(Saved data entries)
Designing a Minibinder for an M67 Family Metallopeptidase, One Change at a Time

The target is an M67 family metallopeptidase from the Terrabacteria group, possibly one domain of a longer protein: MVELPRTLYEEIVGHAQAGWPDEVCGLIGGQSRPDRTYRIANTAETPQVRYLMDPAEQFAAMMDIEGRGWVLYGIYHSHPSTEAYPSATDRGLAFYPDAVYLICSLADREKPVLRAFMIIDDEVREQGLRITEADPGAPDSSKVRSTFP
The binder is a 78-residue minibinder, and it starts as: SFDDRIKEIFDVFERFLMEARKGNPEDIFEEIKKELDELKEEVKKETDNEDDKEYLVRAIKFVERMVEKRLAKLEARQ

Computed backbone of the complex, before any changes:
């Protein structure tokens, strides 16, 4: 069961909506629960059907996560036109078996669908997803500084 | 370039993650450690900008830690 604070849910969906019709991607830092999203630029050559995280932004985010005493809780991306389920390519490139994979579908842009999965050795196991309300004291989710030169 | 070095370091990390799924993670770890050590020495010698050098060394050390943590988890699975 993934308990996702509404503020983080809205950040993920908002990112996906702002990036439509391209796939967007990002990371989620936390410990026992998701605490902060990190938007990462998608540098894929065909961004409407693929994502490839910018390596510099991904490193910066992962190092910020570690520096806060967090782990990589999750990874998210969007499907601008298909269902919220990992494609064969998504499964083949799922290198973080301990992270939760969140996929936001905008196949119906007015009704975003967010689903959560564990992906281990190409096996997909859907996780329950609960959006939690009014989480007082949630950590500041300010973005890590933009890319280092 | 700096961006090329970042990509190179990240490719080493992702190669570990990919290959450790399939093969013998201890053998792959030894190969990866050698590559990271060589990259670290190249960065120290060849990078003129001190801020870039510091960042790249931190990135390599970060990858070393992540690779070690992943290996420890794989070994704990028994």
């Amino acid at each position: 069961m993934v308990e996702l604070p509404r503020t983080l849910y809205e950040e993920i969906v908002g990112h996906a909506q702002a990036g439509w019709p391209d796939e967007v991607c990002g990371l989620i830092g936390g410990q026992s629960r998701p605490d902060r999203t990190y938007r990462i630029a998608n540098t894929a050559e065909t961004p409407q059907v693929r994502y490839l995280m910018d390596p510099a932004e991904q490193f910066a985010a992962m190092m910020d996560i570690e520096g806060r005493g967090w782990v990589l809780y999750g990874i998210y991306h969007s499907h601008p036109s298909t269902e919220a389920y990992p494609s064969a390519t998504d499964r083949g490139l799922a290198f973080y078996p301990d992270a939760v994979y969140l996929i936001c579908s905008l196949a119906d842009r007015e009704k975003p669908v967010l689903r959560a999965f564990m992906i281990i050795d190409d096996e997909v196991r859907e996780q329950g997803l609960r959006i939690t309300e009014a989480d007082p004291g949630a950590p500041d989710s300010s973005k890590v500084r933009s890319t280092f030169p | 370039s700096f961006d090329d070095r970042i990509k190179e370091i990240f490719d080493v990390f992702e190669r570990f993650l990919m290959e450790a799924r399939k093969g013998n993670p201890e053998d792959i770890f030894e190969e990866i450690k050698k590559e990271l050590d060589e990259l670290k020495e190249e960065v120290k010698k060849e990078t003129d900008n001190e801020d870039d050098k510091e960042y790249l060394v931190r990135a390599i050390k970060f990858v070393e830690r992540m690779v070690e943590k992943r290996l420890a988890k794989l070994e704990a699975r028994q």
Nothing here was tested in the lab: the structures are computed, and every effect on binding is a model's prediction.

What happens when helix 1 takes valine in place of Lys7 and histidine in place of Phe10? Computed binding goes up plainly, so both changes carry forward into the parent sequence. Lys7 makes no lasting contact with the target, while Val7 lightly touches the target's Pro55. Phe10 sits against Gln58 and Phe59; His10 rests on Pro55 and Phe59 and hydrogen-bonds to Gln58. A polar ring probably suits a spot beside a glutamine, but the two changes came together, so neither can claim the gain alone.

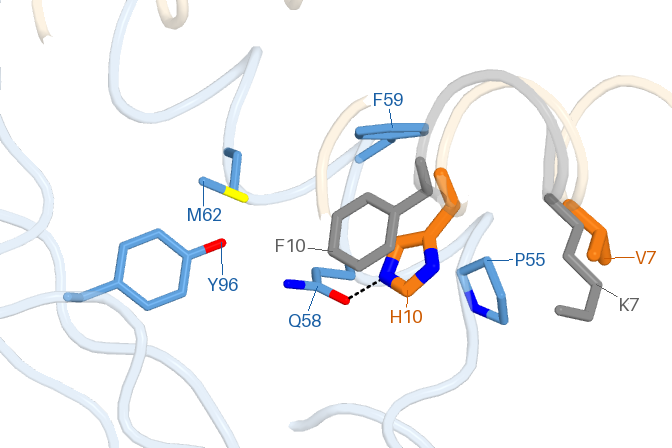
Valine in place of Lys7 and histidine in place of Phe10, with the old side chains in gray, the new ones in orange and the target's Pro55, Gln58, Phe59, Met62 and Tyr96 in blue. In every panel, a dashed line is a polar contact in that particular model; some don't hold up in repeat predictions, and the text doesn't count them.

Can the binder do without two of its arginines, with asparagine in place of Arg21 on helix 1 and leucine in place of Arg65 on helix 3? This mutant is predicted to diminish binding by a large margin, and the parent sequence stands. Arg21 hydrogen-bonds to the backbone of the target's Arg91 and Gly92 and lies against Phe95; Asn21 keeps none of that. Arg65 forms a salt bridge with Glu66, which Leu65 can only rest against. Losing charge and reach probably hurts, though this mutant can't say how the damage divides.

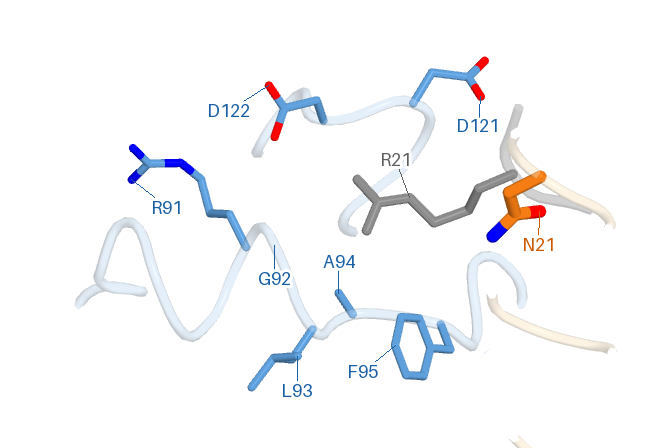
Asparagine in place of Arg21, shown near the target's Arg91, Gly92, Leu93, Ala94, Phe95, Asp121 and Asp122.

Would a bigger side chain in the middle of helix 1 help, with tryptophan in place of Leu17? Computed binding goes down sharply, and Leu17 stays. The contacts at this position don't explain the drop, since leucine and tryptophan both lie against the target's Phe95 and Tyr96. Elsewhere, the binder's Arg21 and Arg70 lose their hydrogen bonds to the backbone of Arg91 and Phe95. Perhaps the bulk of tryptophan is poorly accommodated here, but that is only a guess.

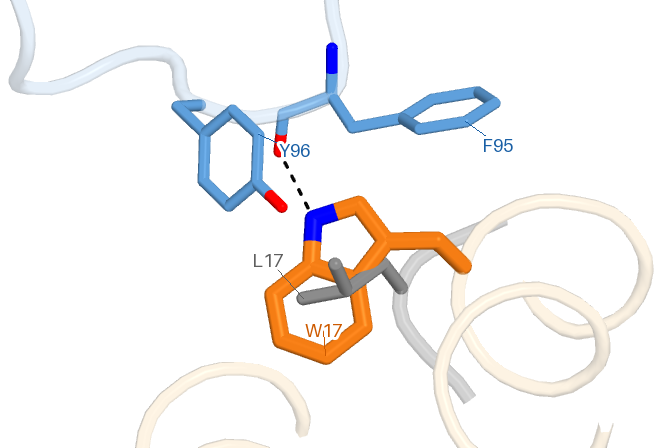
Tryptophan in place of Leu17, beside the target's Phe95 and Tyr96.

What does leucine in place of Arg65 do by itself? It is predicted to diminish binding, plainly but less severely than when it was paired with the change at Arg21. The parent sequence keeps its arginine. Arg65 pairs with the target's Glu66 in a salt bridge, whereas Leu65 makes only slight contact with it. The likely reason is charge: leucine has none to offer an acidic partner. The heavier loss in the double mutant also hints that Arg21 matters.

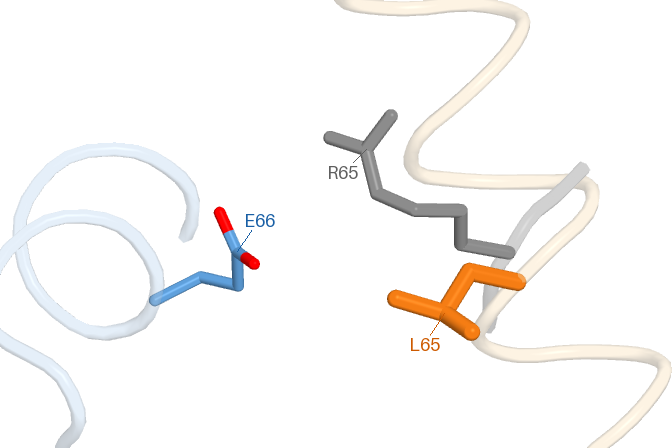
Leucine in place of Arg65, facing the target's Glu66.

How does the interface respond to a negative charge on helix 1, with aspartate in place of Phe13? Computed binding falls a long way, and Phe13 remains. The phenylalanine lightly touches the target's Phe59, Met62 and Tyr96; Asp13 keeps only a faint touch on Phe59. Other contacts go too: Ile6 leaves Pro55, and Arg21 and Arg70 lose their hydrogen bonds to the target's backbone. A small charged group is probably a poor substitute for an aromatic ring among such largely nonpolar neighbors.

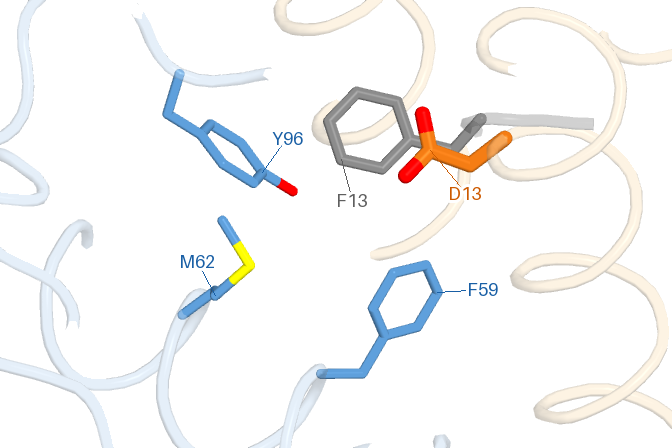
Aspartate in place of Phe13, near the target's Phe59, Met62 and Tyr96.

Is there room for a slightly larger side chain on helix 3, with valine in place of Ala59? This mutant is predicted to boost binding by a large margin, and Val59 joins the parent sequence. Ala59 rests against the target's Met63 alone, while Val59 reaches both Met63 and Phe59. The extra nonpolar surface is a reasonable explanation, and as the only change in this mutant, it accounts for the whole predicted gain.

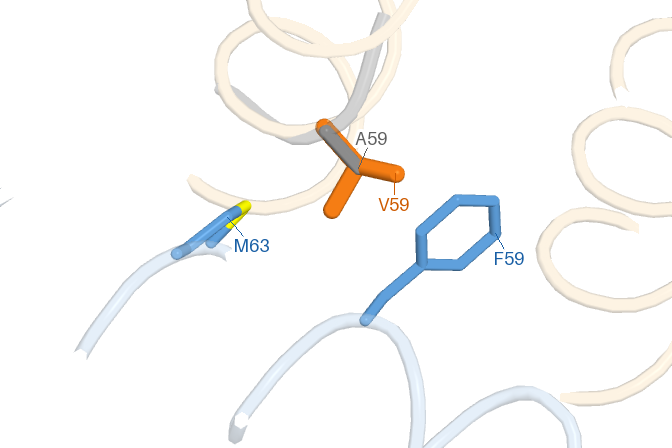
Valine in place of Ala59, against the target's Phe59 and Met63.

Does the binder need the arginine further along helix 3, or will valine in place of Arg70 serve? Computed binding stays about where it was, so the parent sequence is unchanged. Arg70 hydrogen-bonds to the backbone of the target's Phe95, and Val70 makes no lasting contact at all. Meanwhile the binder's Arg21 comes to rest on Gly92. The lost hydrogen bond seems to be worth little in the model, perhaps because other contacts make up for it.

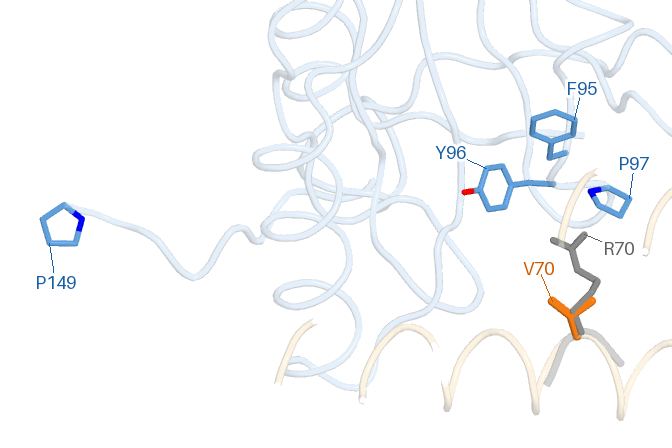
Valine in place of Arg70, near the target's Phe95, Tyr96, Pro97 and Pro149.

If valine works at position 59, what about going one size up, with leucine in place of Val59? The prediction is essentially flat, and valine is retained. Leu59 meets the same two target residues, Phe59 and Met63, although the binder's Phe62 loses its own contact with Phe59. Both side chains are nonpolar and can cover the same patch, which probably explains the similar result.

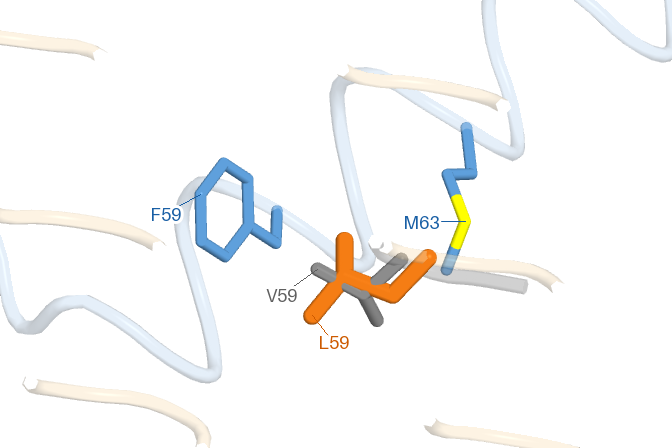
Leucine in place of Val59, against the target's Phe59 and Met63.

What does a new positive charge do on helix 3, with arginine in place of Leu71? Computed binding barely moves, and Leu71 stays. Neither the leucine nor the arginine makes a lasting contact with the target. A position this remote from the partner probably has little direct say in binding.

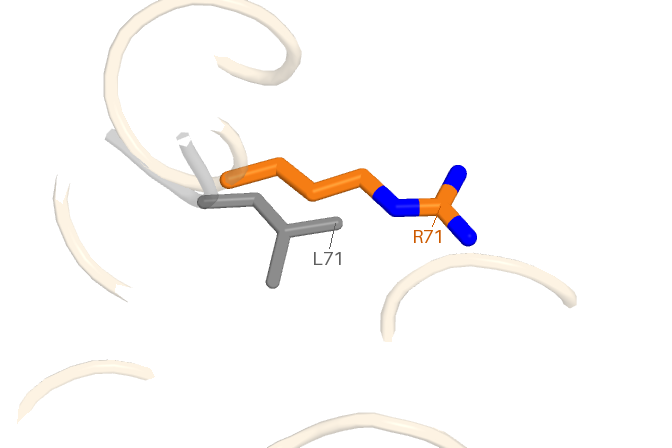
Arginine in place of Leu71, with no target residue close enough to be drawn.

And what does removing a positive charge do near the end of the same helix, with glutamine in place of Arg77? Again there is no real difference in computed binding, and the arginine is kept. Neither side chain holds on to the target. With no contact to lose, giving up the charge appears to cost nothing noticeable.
==
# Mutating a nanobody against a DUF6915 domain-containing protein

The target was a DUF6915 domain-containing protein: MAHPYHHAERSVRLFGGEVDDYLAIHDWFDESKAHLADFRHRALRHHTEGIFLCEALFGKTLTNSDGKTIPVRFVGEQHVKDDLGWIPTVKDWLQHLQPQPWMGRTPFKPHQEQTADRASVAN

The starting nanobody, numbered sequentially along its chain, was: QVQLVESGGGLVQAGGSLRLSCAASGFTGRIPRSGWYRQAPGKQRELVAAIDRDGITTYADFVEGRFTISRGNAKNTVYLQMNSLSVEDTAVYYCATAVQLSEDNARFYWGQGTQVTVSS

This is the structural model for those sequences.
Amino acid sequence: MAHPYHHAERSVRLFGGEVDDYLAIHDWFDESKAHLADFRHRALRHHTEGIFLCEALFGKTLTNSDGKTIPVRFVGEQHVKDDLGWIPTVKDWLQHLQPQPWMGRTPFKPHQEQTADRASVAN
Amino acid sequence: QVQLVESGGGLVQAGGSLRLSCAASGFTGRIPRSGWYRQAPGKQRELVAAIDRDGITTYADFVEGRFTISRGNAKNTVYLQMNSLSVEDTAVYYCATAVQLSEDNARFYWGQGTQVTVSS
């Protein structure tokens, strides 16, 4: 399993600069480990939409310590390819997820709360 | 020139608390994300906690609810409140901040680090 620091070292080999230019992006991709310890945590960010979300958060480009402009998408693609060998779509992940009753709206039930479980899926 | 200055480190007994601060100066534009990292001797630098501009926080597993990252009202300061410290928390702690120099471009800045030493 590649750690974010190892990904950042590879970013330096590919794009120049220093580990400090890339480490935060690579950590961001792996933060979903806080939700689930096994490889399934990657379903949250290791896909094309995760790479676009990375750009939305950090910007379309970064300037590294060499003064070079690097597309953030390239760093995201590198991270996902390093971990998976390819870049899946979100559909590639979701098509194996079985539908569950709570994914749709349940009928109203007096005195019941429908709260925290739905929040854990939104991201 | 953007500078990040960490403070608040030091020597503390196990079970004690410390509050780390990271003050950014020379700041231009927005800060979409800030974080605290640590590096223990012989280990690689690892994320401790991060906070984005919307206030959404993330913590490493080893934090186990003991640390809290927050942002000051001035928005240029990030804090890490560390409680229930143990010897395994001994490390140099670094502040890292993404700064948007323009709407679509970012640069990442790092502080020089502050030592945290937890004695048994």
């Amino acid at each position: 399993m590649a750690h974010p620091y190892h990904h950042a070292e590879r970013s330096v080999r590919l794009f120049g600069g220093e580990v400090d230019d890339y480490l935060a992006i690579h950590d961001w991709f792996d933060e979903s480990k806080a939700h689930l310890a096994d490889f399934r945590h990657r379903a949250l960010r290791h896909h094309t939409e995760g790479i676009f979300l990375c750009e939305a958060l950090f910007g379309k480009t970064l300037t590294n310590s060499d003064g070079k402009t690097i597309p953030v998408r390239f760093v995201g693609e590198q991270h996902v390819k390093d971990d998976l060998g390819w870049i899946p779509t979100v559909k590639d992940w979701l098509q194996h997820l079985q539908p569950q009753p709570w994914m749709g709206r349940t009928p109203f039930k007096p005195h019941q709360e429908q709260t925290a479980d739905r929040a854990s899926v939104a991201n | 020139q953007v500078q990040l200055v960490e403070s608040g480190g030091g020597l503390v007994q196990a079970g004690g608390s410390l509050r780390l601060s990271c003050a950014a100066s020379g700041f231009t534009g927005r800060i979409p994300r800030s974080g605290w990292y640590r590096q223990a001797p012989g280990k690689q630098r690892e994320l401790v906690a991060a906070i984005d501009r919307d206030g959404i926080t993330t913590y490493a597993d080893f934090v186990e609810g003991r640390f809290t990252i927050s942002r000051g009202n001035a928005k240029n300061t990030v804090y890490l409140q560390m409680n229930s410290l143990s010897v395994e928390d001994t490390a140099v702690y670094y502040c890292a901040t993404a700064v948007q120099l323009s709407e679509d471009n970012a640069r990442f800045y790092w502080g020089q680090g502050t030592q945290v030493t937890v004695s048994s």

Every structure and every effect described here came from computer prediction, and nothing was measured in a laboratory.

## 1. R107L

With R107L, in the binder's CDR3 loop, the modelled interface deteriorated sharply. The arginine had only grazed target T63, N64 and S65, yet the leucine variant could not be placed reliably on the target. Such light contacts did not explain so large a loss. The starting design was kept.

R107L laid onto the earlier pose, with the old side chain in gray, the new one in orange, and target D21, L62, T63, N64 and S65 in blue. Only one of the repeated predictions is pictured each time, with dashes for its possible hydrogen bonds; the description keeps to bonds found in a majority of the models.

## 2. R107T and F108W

• [ACTIVITY]: Skipping every picture, transcribe exactly the lines above from the one containing "What does a" through the one containing "And what does", both included.

• [RESPONSE BELOW]:
What does a new positive charge do on helix 3, with arginine in place of Leu71? Computed binding barely moves, and Leu71 stays. Neither the leucine nor the arginine makes a lasting contact with the target. A position this remote from the partner probably has little direct say in binding.

Arginine in place of Leu71, with no target residue close enough to be drawn.

And what does removing a positive charge do near the end of the same helix, with glutamine in place of Arg77? Again there is no real difference in computed binding, and the arginine is kept. Neither side chain holds on to the target. With no contact to lose, giving up the charge appears to cost nothing noticeable.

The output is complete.